[Saved entries]
........
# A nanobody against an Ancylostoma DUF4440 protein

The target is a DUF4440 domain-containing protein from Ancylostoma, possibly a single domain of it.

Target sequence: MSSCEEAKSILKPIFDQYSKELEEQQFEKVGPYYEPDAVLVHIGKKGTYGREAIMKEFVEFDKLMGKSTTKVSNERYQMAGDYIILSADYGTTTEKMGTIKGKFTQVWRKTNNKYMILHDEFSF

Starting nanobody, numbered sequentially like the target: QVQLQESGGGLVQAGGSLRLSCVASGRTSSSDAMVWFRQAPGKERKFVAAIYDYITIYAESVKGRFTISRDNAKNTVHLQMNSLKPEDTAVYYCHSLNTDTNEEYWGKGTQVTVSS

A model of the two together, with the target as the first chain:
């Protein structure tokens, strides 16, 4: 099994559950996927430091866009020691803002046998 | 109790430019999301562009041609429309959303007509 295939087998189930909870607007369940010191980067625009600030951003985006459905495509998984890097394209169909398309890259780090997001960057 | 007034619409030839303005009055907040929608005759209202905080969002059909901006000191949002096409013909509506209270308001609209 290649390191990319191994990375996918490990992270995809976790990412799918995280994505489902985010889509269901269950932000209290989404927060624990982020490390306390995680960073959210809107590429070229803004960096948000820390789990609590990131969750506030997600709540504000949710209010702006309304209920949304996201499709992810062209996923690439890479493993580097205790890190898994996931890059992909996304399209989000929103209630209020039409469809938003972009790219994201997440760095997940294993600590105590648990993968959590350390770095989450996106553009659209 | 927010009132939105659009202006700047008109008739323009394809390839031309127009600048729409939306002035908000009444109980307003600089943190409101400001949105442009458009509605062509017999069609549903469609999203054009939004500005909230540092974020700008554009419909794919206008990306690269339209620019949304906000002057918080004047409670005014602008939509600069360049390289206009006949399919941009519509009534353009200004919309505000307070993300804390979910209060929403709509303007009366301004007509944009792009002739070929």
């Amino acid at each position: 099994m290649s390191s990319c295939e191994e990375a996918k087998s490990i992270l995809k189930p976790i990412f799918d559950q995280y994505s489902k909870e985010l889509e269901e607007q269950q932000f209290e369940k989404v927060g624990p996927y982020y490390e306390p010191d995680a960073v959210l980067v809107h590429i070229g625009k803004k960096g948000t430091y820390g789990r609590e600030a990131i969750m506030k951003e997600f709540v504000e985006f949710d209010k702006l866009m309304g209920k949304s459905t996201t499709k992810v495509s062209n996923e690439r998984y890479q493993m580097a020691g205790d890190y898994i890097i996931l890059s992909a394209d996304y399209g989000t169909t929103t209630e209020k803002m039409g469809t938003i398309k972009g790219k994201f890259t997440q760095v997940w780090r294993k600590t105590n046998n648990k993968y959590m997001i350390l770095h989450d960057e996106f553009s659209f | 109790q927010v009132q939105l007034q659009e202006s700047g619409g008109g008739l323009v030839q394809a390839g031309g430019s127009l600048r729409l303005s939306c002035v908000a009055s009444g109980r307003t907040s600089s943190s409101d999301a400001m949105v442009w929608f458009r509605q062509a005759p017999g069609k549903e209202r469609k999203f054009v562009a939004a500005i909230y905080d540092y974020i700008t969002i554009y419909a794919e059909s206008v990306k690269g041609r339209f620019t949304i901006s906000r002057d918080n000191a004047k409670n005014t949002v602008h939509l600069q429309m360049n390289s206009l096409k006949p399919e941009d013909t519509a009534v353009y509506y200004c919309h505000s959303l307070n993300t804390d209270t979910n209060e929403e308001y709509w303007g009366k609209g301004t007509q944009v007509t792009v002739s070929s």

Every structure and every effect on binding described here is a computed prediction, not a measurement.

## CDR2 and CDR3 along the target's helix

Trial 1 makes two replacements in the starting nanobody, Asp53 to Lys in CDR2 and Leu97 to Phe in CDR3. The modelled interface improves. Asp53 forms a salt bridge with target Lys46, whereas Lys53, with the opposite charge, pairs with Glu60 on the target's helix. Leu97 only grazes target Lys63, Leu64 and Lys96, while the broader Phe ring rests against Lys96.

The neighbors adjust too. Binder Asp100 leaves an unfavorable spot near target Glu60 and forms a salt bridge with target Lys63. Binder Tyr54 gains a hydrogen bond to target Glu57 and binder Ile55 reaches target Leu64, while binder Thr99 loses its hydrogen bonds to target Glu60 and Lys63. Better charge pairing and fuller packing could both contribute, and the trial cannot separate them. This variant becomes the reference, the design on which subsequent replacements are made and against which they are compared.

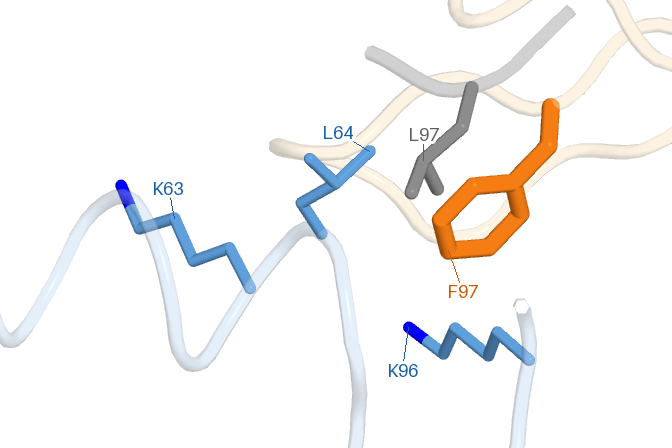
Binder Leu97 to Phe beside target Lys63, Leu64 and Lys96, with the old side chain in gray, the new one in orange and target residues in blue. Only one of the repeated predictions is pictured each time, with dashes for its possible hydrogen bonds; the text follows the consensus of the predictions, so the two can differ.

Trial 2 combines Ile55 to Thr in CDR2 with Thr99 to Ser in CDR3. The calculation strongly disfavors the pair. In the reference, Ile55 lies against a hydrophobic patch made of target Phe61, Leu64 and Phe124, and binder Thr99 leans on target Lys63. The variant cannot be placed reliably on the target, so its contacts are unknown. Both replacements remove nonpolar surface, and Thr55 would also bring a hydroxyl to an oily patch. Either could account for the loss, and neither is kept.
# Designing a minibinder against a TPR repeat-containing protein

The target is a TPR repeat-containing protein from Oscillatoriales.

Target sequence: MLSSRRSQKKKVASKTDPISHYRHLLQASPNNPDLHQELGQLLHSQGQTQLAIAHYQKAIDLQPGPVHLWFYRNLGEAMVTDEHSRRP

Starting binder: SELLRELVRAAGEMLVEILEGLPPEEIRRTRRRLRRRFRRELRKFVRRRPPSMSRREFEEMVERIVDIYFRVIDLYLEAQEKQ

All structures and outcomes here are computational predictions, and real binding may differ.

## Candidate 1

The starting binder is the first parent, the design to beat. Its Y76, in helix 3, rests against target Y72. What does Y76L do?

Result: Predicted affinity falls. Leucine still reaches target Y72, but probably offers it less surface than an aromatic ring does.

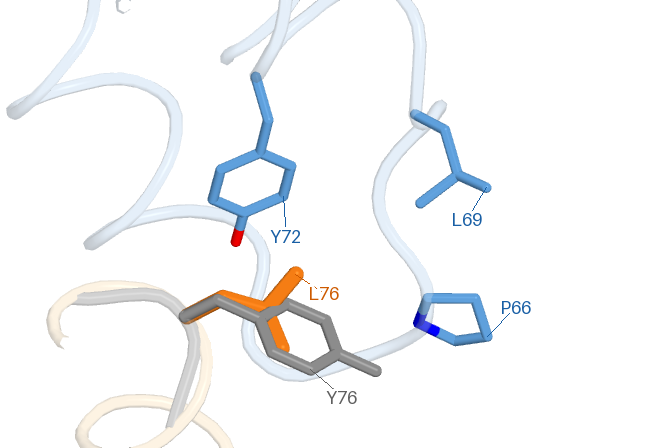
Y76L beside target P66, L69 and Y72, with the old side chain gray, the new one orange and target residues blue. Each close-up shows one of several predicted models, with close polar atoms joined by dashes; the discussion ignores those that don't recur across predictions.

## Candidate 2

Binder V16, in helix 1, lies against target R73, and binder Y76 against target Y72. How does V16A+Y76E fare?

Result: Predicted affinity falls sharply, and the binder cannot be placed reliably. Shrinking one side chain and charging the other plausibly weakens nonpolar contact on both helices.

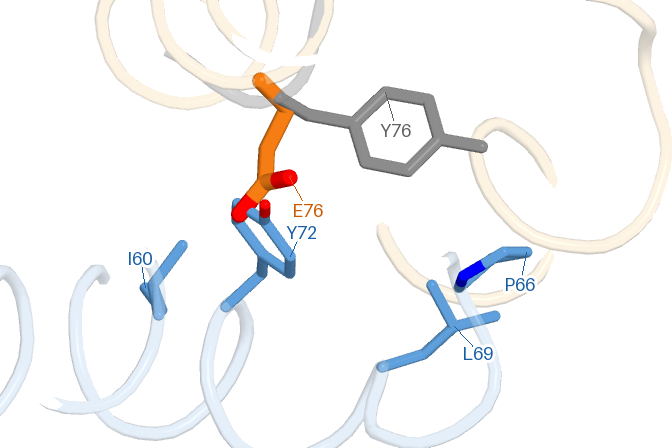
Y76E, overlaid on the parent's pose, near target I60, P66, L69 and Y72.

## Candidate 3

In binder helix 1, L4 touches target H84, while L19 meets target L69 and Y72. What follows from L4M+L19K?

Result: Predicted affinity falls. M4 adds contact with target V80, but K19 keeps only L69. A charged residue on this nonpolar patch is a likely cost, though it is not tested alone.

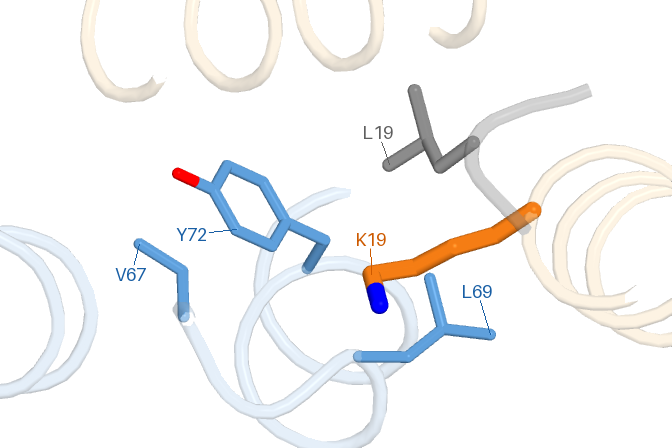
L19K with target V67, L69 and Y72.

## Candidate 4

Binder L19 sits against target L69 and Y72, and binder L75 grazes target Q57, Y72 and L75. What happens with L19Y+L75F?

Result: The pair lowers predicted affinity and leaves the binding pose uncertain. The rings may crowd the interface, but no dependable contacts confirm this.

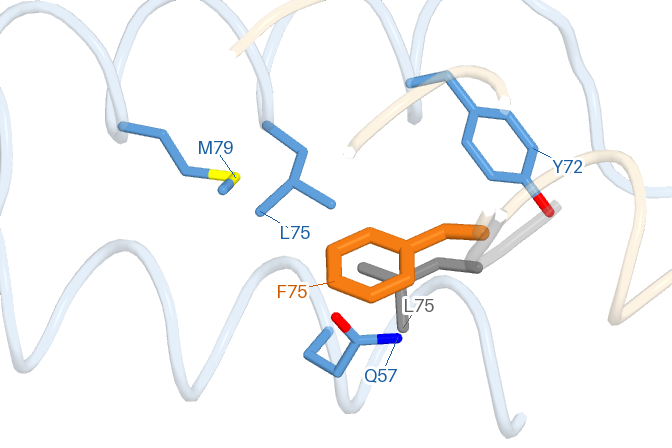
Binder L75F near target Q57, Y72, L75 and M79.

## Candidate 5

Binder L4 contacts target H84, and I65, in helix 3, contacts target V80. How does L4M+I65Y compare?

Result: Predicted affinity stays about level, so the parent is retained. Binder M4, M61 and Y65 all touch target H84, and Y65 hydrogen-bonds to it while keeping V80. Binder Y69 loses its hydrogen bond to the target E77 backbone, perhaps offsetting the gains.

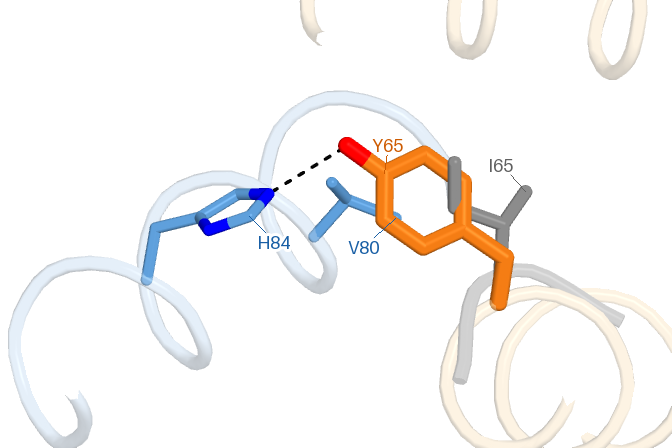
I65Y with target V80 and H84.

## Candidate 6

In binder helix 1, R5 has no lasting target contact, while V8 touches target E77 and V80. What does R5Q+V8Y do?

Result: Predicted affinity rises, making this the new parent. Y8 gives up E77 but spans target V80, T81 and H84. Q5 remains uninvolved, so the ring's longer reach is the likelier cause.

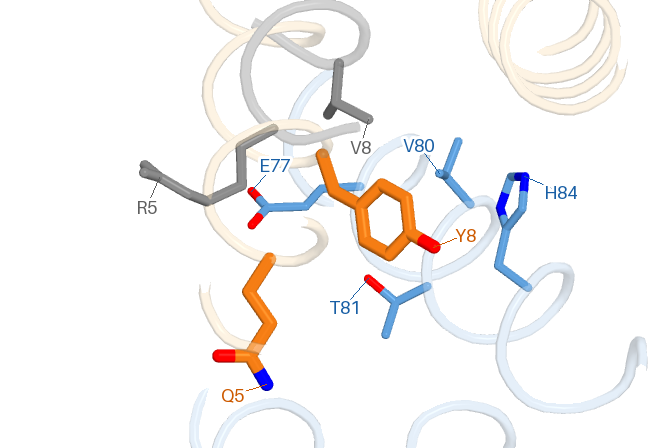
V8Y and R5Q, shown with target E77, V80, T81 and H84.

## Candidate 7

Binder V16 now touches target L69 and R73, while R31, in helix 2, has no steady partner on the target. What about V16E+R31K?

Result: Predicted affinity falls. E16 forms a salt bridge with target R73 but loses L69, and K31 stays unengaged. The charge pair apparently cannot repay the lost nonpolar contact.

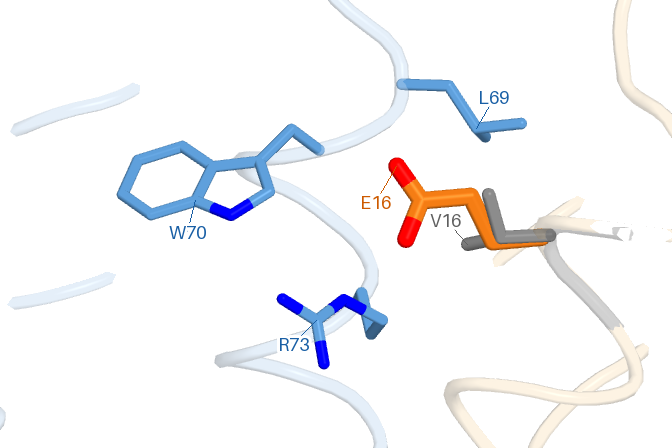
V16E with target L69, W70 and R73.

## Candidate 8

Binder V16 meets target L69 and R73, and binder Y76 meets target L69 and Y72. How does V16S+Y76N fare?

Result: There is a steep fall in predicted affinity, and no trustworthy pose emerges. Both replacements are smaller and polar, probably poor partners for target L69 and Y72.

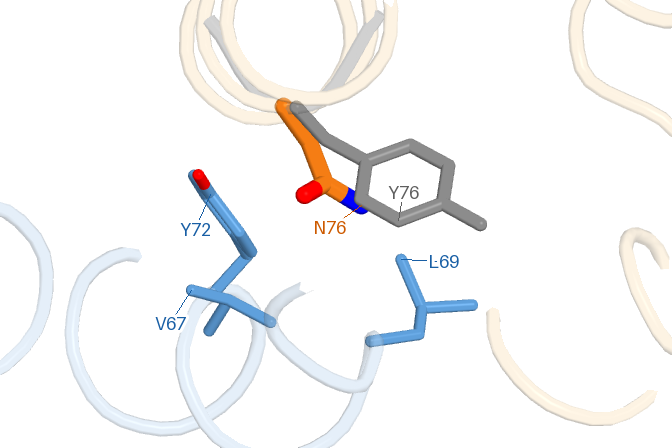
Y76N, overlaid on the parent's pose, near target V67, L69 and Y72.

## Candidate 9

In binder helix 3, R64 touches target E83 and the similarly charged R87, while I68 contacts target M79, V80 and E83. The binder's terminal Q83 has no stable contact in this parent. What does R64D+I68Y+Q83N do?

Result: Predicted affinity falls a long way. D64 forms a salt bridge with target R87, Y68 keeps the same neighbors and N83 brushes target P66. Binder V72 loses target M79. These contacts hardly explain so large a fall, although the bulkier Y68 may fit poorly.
........
Work to complete: Copy the entries above exactly, but only from the line holding "Binder L75F near" through the line holding "Binder L4 contacts", both included.

Solution to this problem:
Binder L75F near target Q57, Y72, L75 and M79.

## Candidate 5

Binder L4 contacts target H84, and I65, in helix 3, contacts target V80. How does L4M+I65Y compare?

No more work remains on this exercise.